### Data records

# # # #

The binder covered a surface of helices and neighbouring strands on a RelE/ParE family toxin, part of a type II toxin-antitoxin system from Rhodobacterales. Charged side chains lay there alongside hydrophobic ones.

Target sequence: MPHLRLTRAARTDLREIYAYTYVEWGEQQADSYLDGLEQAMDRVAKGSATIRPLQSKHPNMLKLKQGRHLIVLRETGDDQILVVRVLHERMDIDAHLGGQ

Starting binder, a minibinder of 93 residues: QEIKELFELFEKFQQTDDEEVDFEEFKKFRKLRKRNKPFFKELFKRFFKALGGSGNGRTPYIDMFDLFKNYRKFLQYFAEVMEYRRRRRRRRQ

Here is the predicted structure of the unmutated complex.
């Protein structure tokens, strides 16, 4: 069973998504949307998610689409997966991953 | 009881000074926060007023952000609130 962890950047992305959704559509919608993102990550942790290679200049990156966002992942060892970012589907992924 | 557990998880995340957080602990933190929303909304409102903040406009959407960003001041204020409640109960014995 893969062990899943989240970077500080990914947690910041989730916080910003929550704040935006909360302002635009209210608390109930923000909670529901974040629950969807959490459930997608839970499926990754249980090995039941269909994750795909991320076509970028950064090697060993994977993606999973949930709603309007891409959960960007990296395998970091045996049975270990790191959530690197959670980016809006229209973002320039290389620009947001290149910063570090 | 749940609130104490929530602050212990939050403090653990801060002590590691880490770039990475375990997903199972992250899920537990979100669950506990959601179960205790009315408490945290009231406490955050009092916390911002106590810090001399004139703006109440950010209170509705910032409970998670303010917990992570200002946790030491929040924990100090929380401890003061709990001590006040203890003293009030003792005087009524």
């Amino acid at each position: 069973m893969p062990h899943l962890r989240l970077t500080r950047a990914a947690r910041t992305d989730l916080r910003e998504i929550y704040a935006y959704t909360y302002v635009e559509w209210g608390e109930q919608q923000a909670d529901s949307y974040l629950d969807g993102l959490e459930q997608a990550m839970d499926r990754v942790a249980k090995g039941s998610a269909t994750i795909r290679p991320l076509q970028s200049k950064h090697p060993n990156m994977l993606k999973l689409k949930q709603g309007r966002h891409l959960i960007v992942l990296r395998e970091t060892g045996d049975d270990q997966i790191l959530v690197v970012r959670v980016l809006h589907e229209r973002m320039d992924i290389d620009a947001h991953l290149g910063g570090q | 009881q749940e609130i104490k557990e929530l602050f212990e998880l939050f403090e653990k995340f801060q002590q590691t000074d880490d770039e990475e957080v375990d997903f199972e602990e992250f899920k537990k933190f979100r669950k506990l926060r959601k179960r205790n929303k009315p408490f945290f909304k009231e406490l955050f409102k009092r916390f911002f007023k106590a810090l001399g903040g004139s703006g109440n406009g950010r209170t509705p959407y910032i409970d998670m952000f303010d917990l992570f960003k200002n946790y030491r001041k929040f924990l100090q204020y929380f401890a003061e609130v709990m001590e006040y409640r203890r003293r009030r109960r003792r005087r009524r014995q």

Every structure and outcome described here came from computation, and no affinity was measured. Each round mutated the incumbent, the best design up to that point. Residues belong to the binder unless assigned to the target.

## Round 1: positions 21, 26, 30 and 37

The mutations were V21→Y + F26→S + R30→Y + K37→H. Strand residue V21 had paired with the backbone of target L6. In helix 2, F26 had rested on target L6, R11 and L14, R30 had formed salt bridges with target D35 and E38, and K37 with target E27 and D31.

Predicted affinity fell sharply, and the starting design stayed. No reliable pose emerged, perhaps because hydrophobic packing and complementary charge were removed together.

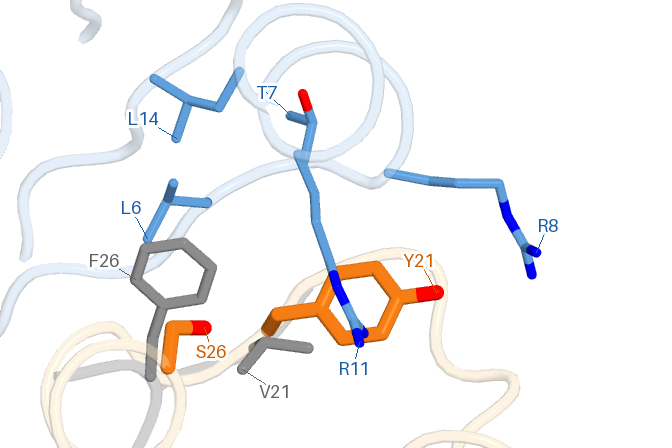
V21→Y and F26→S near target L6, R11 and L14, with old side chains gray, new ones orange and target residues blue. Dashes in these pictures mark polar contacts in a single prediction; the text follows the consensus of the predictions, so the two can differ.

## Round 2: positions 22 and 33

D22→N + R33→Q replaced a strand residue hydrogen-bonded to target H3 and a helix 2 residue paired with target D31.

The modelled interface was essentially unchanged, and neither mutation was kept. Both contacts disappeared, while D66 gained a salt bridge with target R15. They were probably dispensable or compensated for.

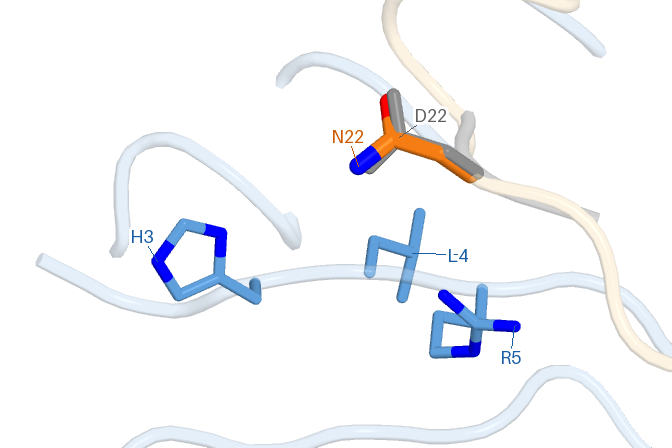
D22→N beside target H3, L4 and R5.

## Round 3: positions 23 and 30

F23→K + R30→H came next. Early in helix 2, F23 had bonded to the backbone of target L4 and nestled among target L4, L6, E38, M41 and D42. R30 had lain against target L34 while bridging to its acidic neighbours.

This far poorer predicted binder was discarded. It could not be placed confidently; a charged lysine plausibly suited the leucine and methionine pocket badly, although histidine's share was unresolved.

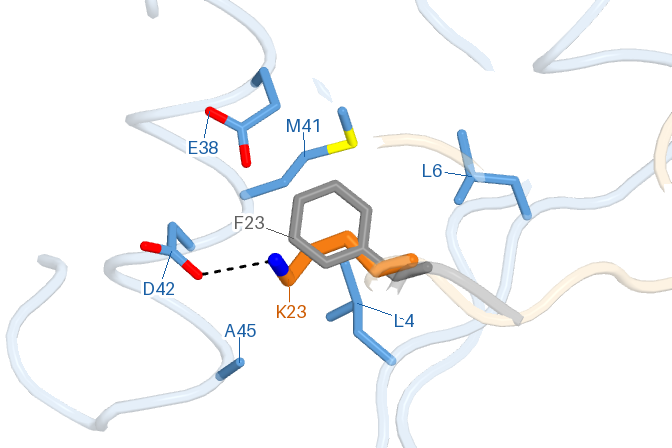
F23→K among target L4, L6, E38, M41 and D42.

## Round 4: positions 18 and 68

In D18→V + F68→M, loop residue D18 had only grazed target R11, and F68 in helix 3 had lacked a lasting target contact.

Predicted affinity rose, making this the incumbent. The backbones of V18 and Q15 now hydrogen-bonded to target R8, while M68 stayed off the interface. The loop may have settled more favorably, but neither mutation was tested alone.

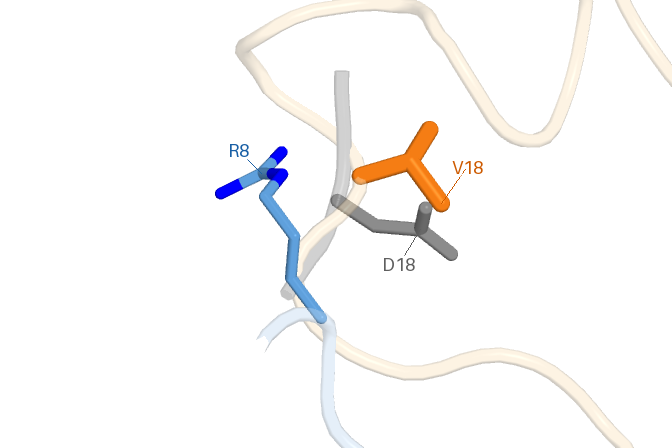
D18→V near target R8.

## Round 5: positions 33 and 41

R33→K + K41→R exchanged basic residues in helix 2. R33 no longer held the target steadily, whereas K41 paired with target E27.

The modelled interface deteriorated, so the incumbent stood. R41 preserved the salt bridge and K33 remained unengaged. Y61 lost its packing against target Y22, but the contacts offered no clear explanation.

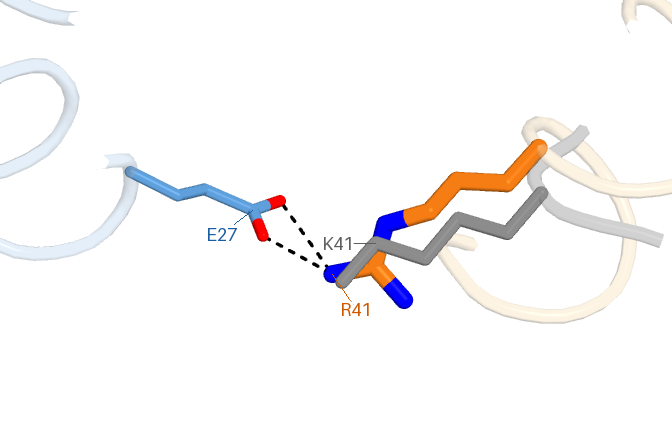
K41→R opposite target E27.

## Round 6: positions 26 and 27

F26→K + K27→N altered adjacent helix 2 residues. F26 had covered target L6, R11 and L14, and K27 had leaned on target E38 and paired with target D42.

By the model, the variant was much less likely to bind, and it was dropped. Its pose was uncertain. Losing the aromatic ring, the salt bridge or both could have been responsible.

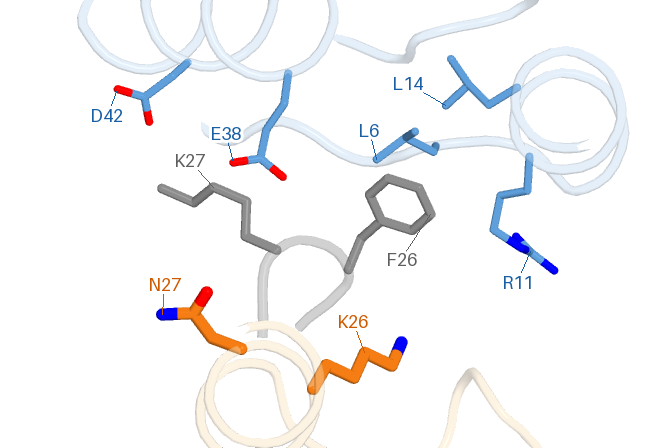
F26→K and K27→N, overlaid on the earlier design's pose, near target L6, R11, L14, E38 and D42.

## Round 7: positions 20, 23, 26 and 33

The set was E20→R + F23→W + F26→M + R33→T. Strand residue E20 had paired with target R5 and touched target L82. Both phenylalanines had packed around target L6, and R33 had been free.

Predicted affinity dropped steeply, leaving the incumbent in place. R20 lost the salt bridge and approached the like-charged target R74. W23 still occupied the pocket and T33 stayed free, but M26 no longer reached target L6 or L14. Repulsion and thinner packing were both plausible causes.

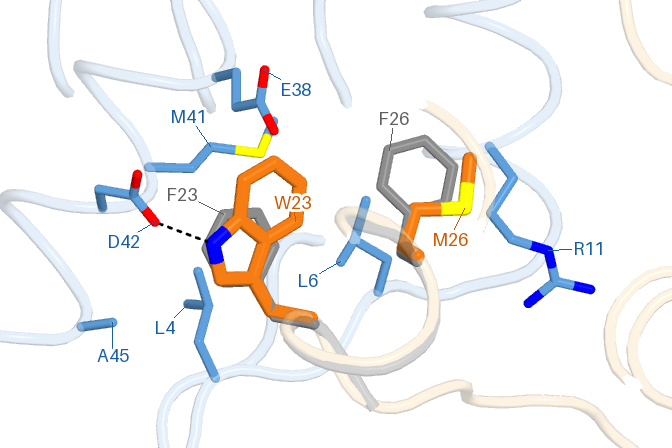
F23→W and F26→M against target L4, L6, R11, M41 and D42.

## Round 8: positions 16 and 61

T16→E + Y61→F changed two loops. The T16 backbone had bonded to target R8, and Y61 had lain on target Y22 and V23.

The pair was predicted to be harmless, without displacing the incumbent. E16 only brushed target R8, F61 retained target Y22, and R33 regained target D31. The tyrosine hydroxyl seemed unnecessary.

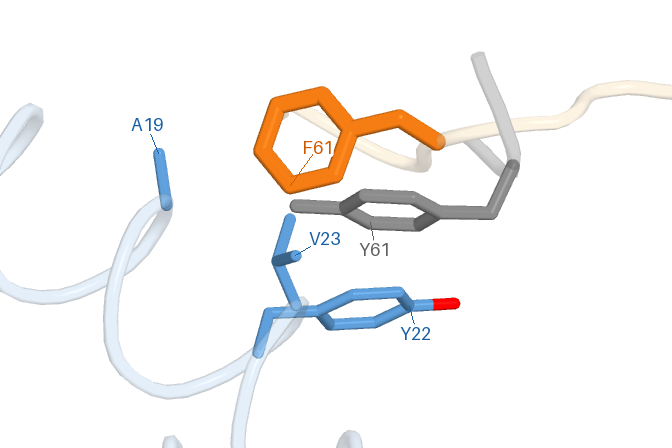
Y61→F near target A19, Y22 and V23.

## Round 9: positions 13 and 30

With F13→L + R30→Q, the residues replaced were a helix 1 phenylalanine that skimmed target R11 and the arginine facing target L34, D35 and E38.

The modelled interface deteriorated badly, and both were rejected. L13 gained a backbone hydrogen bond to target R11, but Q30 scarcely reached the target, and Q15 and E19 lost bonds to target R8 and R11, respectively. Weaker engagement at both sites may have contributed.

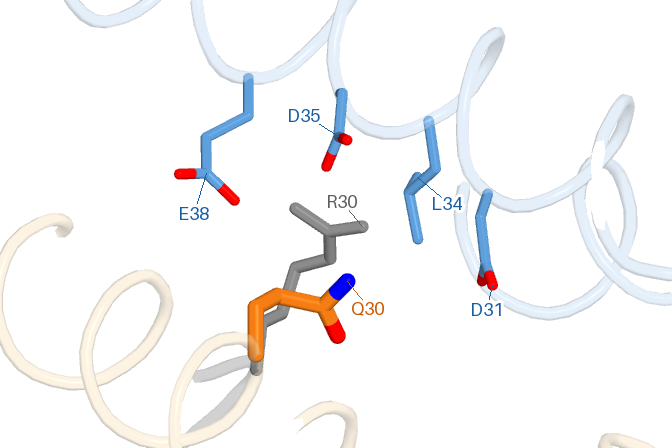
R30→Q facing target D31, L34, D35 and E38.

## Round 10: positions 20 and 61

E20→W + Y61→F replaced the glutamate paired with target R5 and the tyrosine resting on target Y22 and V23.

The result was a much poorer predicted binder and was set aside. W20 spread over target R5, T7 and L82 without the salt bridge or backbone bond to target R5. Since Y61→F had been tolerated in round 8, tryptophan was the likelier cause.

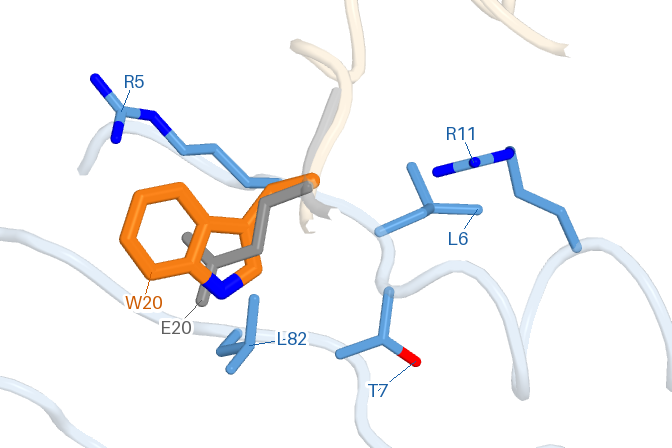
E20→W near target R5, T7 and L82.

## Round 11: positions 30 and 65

# # # #

### Task to complete
Your reply is to repeat, unchanged, the lines above running from the one with "Every structure and" up to and including the one with "## Round 1: positions 21, 26, 30 and 37".

### Written response
Every structure and outcome described here came from computation, and no affinity was measured. Each round mutated the incumbent, the best design up to that point. Residues belong to the binder unless assigned to the target.

## Round 1: positions 21, 26, 30 and 37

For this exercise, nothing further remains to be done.